◆ **ABOUT THIS TASK**: Copy out, from the data, each line containing the string "target".

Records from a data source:
━━━━━━━━━━━━━━━━

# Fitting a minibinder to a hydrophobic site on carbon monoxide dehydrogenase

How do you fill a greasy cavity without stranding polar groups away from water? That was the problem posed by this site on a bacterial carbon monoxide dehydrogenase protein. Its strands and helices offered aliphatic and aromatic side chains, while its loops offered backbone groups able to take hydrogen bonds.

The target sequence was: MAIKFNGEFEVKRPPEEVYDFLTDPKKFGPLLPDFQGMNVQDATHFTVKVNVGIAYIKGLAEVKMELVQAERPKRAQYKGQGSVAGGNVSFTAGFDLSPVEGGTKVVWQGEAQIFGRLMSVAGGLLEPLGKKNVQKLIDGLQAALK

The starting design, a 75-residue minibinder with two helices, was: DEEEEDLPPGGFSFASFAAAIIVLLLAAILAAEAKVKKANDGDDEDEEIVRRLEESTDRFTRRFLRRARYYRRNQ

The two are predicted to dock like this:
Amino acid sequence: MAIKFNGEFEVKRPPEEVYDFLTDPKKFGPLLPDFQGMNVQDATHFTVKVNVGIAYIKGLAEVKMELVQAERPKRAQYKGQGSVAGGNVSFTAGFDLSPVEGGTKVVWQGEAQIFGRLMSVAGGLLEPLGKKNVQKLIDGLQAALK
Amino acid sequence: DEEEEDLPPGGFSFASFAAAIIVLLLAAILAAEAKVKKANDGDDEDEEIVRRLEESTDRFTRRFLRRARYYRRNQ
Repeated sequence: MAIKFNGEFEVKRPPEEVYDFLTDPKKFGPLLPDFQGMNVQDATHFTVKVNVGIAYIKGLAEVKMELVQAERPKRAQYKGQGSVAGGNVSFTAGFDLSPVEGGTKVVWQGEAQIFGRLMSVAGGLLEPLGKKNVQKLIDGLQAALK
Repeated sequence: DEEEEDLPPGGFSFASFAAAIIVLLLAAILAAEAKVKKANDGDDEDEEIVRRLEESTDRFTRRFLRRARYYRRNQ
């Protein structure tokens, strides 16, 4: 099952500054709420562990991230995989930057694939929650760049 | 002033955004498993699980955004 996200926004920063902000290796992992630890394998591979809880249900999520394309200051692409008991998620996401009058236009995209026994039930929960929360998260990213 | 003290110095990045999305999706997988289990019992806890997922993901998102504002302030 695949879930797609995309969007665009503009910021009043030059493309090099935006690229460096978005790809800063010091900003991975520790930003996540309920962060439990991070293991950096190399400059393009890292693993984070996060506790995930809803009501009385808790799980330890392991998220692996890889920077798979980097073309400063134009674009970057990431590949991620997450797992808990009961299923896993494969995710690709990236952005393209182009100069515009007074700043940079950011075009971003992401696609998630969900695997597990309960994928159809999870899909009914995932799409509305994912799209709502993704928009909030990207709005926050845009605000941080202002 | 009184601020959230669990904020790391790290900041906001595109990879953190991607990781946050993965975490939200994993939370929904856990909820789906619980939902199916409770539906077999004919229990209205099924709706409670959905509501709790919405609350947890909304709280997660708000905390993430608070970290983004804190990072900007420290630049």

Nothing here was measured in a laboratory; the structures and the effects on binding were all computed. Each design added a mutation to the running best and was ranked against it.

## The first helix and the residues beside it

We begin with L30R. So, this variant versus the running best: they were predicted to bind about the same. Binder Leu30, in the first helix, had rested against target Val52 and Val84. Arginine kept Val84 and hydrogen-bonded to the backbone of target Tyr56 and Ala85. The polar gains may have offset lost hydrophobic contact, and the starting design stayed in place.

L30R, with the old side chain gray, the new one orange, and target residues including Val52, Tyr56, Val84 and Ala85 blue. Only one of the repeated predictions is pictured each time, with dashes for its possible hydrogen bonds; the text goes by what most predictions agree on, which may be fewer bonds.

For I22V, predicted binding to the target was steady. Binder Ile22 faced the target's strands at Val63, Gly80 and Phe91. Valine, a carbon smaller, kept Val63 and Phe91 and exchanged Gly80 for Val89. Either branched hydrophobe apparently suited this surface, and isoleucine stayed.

━━━━━━━━━━━━━━━━

◆ **TASK RESPONSE**:
The target sequence was: MAIKFNGEFEVKRPPEEVYDFLTDPKKFGPLLPDFQGMNVQDATHFTVKVNVGIAYIKGLAEVKMELVQAERPKRAQYKGQGSVAGGNVSFTAGFDLSPVEGGTKVVWQGEAQIFGRLMSVAGGLLEPLGKKNVQKLIDGLQAALK
We begin with L30R. So, this variant versus the running best: they were predicted to bind about the same. Binder Leu30, in the first helix, had rested against target Val52 and Val84. Arginine kept Val84 and hydrogen-bonded to the backbone of target Tyr56 and Ala85. The polar gains may have offset lost hydrophobic contact, and the starting design stayed in place.
L30R, with the old side chain gray, the new one orange, and target residues including Val52, Tyr56, Val84 and Ala85 blue. Only one of the repeated predictions is pictured each time, with dashes for its possible hydrogen bonds; the text goes by what most predictions agree on, which may be fewer bonds.
For I22V, predicted binding to the target was steady. Binder Ile22 faced the target's strands at Val63, Gly80 and Phe91. Valine, a carbon smaller, kept Val63 and Phe91 and exchanged Gly80 for Val89. Either branched hydrophobe apparently suited this surface, and isoleucine stayed.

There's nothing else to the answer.